Rancangan tersebut dipaparkan Emily Lachtrupp dalam artikel yang dipublikasikan laman EatingWell belum lama ini, dengan merujuk pada hasil penelitian yang menunjukkan bahwa peningkatan asupan protein dapat berkontribusi dalam memperbaiki dan menjaga kadar gula darah tetap terkendali.
Advertisement
Dalam pola makan itu, Lachtrupp menetapkan batas minimal konsumsi harian sebesar 101 gram protein dan 29 gram serat untuk mendukung rasa kenyang yang bertahan lebih lama. Ia juga membatasi kebutuhan energi harian pada angka 1.800 kalori sebagai acuan utama.
Sebagai bentuk fleksibilitas, Lachtrupp memberikan opsi penyesuaian kalori, seperti mengganti camilan dengan satu buah jeruk keprok kecil bagi target konsumsi 1.500 kalori per hari, atau menambahkan kacang pistachios untuk memenuhi kebutuhan hingga 2.000 kalori.
BACA JUGA
Selain komposisi gizi, sang pakar menyarankan agar proses memasak dilakukan dalam jumlah banyak sehingga menu sehat dapat disiapkan sekaligus dan tidak membuat seseorang harus menghabiskan waktu seharian di dapur.

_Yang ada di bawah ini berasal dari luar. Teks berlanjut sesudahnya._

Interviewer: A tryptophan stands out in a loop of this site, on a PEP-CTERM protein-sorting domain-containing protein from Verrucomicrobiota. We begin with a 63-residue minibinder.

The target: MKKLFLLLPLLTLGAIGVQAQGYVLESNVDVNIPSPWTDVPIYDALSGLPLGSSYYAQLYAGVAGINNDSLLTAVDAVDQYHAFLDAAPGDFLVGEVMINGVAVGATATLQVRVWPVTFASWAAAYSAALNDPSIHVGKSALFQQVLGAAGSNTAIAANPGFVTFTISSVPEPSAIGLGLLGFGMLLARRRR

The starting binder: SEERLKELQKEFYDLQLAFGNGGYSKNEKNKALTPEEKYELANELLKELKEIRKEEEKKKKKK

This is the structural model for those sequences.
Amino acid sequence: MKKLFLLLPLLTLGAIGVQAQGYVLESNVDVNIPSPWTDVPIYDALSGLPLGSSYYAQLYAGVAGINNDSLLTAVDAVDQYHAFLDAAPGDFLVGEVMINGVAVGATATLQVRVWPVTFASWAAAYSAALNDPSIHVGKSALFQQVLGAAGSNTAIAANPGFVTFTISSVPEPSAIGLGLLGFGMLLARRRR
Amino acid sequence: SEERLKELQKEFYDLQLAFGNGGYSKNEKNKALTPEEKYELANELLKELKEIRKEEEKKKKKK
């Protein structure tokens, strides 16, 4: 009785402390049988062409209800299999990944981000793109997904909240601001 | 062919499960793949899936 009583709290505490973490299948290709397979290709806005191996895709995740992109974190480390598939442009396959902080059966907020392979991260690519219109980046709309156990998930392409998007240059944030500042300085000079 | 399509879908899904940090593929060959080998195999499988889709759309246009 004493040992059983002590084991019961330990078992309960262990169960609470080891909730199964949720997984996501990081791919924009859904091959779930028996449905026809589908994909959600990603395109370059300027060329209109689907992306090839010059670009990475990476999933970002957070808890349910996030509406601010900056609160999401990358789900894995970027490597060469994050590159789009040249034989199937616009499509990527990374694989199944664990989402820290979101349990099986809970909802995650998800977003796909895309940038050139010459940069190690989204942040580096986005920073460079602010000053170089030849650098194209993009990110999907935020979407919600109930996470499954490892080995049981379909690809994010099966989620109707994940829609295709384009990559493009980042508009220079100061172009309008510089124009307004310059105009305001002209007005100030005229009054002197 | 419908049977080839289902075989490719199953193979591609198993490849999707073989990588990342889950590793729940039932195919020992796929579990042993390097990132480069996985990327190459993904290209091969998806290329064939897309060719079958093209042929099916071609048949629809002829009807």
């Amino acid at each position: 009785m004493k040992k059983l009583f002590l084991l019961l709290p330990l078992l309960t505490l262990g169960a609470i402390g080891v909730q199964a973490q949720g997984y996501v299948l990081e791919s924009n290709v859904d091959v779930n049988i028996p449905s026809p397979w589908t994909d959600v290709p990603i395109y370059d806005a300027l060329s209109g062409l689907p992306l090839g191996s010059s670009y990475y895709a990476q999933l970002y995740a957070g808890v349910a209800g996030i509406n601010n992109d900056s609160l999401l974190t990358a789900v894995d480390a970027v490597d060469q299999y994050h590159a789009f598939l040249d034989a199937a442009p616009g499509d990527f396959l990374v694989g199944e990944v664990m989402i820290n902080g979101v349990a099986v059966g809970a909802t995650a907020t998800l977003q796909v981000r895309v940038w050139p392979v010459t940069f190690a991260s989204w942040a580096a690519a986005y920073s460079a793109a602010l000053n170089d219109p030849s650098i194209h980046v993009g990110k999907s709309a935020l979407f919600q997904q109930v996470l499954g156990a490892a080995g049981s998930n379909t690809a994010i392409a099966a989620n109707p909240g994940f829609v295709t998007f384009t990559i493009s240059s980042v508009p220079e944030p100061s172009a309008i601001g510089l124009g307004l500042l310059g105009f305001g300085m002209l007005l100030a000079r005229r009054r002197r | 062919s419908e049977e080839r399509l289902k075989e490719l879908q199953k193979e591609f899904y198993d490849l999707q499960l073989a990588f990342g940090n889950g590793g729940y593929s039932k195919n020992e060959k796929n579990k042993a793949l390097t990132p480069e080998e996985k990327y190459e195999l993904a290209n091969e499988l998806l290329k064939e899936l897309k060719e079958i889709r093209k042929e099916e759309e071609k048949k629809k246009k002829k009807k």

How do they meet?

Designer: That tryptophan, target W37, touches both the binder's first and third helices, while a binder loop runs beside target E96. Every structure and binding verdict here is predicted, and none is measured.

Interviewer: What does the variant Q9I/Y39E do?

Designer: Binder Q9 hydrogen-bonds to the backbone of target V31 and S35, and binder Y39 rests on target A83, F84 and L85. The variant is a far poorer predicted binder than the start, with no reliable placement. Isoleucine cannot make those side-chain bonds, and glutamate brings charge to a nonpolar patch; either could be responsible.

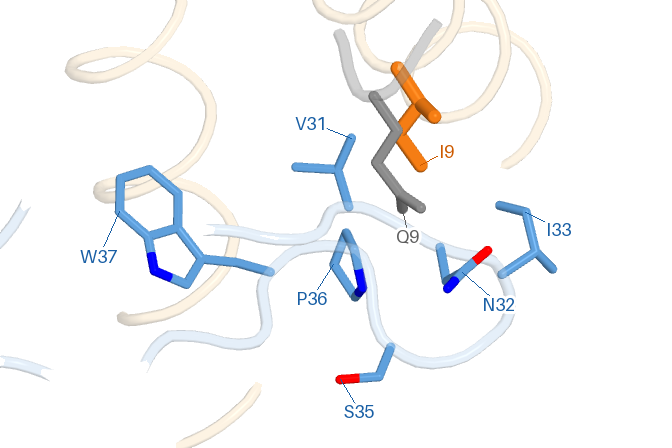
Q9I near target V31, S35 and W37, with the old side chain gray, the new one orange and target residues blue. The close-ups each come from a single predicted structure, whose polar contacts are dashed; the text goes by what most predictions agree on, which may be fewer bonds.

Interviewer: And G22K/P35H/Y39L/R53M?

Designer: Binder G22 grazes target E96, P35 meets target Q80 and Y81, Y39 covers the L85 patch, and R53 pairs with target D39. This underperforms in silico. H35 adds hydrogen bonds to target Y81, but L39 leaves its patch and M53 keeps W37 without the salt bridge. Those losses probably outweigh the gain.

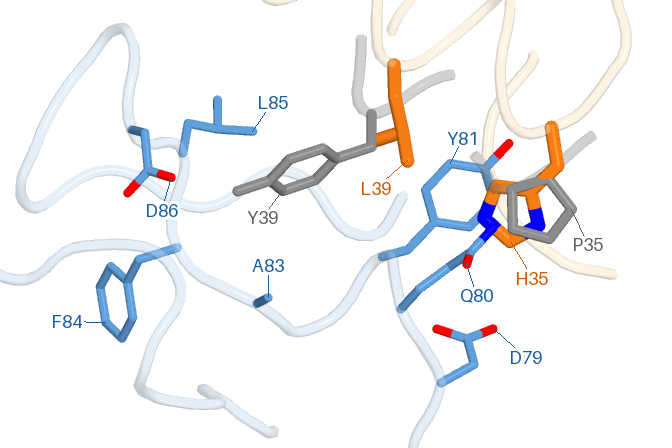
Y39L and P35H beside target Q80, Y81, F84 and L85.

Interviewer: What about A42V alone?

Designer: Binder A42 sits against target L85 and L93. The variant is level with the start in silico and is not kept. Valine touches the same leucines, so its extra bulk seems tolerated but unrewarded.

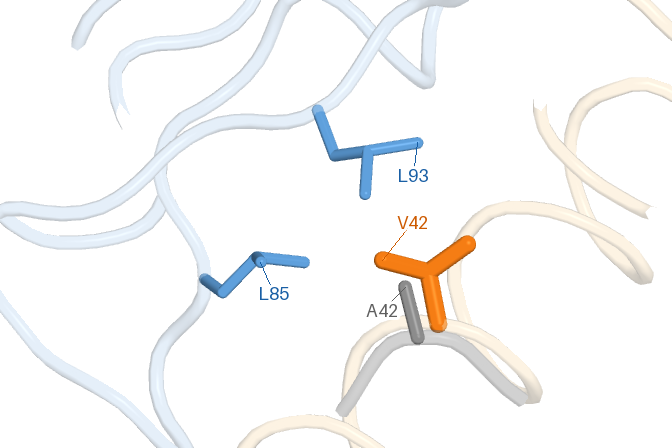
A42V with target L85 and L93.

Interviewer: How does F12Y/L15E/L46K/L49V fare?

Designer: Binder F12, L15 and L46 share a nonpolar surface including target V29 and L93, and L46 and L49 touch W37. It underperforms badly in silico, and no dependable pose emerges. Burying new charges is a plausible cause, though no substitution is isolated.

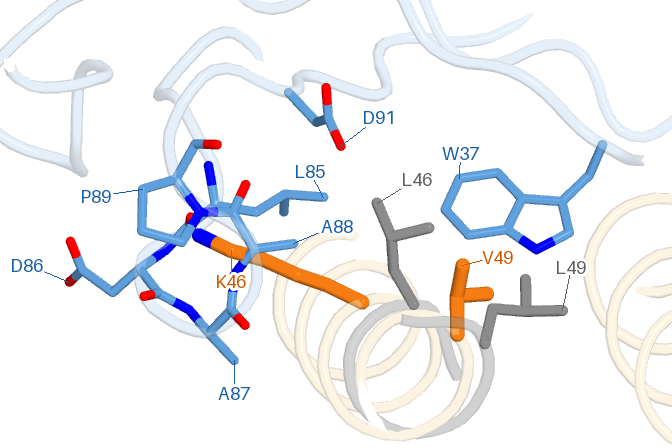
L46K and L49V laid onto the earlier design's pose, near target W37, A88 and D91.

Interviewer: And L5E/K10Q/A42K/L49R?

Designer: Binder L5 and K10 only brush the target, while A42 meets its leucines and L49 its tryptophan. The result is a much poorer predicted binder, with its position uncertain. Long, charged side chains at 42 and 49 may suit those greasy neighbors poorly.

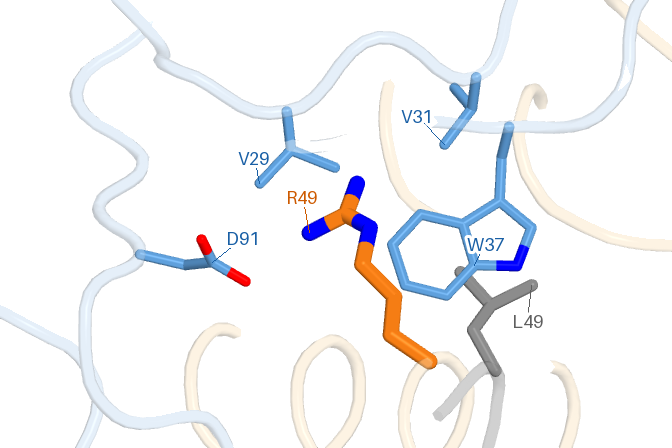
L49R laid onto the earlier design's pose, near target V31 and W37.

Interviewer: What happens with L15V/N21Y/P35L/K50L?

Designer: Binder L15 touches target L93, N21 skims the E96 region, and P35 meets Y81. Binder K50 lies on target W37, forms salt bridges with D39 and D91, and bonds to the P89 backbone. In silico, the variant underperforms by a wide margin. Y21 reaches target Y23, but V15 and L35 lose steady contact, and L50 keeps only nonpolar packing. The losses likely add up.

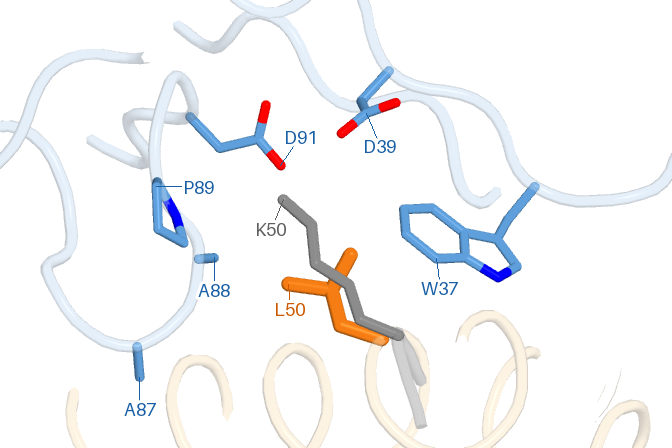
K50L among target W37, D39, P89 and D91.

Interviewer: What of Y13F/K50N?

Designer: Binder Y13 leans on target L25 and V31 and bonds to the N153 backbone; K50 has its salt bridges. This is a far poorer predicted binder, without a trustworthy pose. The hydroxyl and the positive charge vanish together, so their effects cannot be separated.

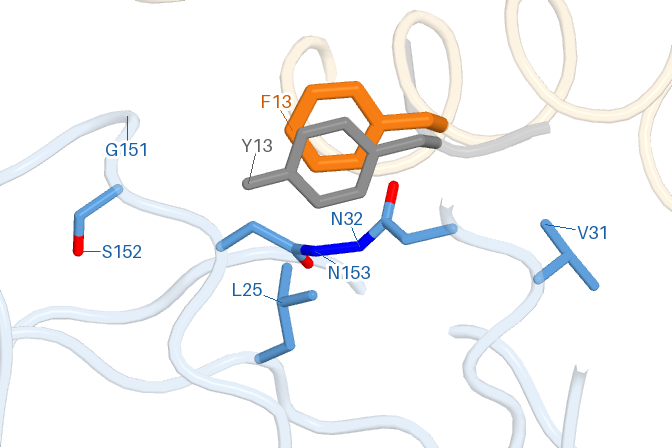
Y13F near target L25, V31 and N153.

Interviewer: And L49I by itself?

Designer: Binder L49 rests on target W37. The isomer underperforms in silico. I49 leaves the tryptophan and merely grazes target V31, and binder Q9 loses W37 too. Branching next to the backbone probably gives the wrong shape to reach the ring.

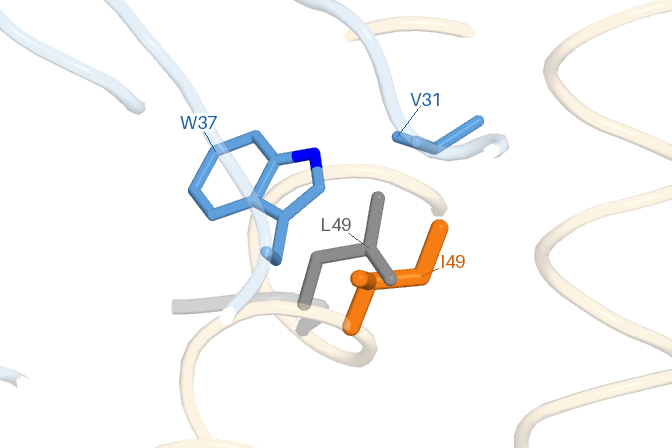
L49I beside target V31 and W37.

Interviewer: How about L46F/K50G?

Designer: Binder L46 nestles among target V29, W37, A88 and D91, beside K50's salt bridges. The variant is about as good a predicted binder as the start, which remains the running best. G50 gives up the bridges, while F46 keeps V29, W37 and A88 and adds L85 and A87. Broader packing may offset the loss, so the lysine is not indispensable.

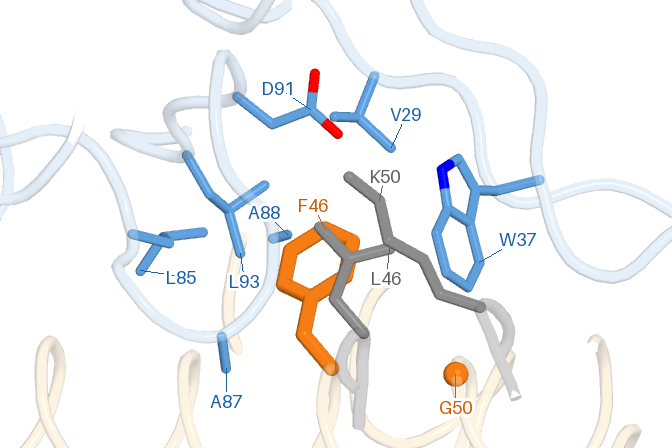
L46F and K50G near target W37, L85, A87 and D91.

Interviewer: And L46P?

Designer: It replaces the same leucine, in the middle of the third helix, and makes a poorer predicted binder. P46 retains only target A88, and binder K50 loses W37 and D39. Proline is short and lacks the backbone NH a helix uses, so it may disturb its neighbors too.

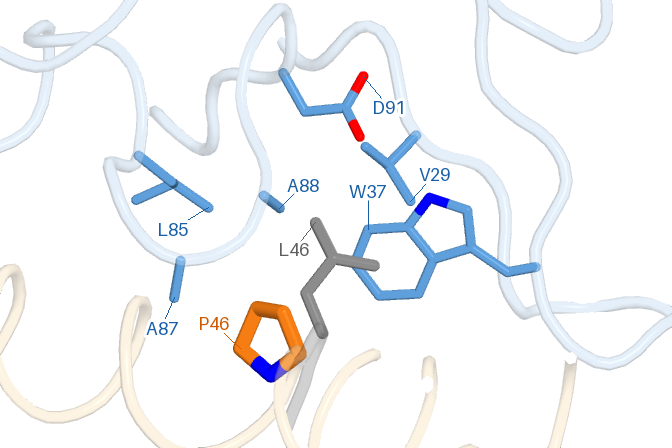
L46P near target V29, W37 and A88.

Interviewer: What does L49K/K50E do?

Menu harian dimulai pada hari pertama dengan sarapan roti panggang berlapis olesan alpukat dan telur setengah matang, dilanjutkan makan siang berupa salad sayuran ala Yunani dengan irisan ayam, serta makan malam salmon panggang lemon.
Pada hari kedua, menu sarapan diisi orak-arik tahu dan sayuran, kemudian makan siang sup ayam nasi merah, dan makan malam tumis ayam jeruk brokoli.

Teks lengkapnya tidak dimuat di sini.